Navigating a Turbulent Global Market
Azelis's performance did not occur in a vacuum. The entire specialty chemicals sector grappled with a difficult 2025, marked by persistent destocking by customers, geopolitical disruptions affecting supply chains, and broad economic uncertainty that dampened demand. Key competitors like IMCD and Brenntag also reported significant pressure on earnings and organic growth, confirming that the headwinds were industry-wide.
Regional performance for Azelis varied significantly. The EMEA (Europe, Middle East & Africa) region was a relative bright spot, with revenue growing 4.4% to €1.9 billion, largely thanks to contributions from recent acquisitions which masked flat organic performance. In contrast, the Americas saw revenue decline by 6.6% to €1.4 billion, suffering from weak demand and customer reluctance to build inventory. The Asia-Pacific (APAC) region faced similar pressures, with revenue falling 9.0% to €805 million, compounded by pricing pressure and tariff-related uncertainties.
Weakness was particularly noted in industrial end markets like CASE (coatings, adhesives, sealants, and elastomers) across multiple regions, reflecting a slowdown in construction and manufacturing activity.
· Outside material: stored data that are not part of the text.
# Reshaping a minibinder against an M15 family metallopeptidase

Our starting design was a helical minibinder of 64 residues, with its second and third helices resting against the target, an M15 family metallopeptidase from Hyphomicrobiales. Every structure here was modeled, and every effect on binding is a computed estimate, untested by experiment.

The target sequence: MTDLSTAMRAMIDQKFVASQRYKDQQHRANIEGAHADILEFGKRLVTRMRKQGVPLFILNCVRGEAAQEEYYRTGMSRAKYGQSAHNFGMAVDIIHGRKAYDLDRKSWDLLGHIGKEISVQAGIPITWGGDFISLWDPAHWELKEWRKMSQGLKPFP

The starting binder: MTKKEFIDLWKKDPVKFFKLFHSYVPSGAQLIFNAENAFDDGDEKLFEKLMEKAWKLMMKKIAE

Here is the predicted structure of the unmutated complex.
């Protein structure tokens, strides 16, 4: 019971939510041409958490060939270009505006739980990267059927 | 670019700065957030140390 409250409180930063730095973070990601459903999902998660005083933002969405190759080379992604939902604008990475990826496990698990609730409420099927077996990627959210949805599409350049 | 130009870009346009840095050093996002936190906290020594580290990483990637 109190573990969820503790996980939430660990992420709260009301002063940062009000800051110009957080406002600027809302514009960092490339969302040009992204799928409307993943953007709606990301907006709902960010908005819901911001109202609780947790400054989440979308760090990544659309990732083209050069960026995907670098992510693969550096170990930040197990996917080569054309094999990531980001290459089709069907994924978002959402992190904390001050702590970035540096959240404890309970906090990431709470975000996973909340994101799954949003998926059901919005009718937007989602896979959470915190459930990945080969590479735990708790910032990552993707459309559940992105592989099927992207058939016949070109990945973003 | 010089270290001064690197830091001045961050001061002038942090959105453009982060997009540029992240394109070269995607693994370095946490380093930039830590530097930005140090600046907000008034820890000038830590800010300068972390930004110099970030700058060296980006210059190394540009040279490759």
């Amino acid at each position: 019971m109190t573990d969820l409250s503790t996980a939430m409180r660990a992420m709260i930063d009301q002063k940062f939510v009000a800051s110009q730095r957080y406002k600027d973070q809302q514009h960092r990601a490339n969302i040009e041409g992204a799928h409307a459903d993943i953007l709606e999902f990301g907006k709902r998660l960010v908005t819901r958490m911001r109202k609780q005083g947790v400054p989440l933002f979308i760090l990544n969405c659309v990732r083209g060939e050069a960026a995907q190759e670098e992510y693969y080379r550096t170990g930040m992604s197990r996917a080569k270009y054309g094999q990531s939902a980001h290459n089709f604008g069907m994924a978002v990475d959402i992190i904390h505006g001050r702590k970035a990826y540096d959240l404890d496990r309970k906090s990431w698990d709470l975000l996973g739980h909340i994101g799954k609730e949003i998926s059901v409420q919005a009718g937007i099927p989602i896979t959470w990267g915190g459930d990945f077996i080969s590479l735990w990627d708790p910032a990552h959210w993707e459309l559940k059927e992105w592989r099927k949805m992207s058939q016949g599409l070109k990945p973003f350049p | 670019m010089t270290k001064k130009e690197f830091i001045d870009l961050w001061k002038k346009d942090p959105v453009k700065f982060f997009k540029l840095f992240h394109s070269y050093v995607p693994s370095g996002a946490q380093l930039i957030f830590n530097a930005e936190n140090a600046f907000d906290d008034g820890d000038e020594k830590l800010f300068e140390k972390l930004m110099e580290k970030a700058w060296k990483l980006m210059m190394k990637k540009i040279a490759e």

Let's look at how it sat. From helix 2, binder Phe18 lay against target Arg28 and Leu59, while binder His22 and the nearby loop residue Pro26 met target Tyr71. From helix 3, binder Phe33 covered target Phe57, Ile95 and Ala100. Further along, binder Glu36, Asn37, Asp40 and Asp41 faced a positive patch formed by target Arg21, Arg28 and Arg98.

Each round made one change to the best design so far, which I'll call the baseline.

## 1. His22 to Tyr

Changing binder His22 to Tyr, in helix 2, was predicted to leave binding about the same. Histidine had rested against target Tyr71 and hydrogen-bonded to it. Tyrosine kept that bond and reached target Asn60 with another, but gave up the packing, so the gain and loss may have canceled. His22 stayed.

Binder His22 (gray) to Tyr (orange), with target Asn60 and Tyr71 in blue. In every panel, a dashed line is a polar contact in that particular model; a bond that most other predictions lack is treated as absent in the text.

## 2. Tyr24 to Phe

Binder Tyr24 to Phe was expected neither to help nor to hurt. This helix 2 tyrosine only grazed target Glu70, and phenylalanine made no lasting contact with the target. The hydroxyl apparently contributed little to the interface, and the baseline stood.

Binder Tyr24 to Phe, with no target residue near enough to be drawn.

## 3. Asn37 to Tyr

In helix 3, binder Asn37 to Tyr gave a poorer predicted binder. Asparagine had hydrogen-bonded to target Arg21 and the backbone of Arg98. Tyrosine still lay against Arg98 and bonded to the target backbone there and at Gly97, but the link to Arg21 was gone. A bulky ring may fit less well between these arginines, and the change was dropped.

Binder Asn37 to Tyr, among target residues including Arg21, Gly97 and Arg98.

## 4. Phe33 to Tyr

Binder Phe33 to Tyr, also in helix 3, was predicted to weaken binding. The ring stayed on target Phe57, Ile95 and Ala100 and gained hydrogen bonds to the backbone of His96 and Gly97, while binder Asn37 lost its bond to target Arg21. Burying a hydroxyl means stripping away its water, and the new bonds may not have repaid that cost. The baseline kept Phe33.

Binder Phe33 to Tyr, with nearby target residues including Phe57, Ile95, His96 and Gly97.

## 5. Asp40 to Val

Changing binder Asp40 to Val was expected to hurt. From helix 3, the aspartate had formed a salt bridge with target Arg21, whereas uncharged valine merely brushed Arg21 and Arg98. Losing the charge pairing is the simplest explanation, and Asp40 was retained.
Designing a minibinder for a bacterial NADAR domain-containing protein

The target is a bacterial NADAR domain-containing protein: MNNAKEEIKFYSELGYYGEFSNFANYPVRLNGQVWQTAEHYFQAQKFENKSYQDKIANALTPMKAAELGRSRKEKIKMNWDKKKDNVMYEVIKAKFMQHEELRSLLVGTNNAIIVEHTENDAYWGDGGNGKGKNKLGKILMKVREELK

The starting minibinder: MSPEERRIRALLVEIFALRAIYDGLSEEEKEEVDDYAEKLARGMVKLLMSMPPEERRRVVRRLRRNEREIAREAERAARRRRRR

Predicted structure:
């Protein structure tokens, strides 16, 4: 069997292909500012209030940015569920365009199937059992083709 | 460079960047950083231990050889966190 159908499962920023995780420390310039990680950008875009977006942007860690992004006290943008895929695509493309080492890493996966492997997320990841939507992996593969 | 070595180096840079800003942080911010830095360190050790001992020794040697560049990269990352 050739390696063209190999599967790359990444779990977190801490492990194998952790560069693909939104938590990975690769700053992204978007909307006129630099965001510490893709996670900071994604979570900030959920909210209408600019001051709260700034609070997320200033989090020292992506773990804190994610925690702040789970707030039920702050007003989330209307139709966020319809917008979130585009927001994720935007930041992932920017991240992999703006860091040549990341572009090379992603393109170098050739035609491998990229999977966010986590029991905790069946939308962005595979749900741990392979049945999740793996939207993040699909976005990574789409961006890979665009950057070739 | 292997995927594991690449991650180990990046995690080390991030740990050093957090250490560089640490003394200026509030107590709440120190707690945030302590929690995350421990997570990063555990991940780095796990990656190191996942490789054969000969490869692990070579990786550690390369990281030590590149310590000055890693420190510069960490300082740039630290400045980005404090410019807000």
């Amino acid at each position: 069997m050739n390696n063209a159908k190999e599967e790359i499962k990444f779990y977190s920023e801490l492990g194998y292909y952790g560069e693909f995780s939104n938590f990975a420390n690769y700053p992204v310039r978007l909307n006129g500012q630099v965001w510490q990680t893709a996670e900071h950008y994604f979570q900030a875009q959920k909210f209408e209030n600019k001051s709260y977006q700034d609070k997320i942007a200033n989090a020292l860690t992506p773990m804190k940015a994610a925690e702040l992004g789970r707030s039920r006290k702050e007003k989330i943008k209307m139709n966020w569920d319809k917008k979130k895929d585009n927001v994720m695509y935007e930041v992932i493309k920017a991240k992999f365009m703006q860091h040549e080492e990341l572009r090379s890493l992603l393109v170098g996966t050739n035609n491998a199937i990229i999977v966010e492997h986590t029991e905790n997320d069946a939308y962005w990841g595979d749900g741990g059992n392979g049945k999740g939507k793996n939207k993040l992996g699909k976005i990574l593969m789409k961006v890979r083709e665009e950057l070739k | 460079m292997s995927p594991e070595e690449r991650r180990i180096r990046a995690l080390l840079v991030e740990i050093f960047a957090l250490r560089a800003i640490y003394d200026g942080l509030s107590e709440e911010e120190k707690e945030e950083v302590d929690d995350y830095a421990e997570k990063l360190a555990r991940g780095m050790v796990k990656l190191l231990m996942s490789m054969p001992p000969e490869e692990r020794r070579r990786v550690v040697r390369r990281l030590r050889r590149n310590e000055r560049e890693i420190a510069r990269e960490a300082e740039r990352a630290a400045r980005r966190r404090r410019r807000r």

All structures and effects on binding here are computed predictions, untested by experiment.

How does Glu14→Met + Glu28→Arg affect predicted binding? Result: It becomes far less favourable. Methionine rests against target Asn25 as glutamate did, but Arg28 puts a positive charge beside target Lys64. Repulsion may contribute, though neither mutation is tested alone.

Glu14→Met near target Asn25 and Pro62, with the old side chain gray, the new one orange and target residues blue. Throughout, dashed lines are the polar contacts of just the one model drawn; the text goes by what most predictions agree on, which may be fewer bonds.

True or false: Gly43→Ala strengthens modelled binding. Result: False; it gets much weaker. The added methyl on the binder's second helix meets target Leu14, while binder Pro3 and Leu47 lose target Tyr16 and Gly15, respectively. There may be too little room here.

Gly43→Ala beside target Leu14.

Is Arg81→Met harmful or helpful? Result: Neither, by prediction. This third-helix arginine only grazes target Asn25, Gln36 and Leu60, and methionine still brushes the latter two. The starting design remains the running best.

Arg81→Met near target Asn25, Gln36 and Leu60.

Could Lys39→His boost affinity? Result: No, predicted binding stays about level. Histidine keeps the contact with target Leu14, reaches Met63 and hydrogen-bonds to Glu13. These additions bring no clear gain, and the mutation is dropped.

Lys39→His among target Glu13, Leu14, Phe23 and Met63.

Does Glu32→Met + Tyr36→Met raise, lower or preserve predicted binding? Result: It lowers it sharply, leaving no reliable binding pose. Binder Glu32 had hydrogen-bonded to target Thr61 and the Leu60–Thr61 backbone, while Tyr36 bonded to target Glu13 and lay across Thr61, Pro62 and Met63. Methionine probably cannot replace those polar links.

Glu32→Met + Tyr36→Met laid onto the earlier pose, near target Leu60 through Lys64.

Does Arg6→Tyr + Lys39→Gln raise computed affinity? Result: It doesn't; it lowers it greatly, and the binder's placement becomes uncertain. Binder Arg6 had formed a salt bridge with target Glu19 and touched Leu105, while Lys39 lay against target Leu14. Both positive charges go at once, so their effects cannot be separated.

Building for the Future Through M&A and Sustainability
Despite the short-term pressures, Azelis continued to execute its long-term growth strategy through targeted acquisitions and a deepened commitment to sustainability. The company completed four acquisitions in 2025, which together generated over €110 million in revenue in the prior year. These included Solchem in Spain (nutraceuticals), S Amit in India (pharma and agrochemicals), ACEF in Italy (cosmetics and pharma ingredients), and Distona in Switzerland.
These strategic moves strengthen Azelis’s position in high-growth segments and expand its geographic footprint, particularly in the thriving Indian domestic market and key European countries. The acquisitions are expected to provide synergies and bolster the company's innovation capabilities, which were recognized with eight innovation awards during the year.
Alongside its M&A activity, Azelis made significant strides in its sustainability agenda. The company's CDP rating was upgraded to 'A-', placing it in the leadership category for environmental transparency and action. This achievement, part of its 'Impact 2030' program, was complemented by strong ratings from MSCI (AA), EcoVadis (Gold), and Sustainalytics, cementing its reputation as an ESG leader in the industry. The company reported a 16.9% year-on-year reduction in its Scope 1 & 2 emissions, keeping it on track for its 2030 climate targets.
A Cautious but Confident Outlook
Looking ahead, Azelis's management remains cautious, stating that the "timing of market recovery remains uncertain." However, the company's actions signal a firm belief in its strategic direction and financial stability. The Board's proposal to issue a dividend of €0.226 per share is a clear vote of confidence in its ability to generate sustainable cash flow, even in volatile conditions.
Management has reiterated its capital allocation priorities, which balance returning cash to shareholders with prudent de-leveraging and pursuing further value-accretive acquisitions. This balanced approach, combined with its resilient, asset-light business model, positions Azelis to navigate ongoing uncertainty while remaining poised to capture growth opportunities as the market eventually recovers.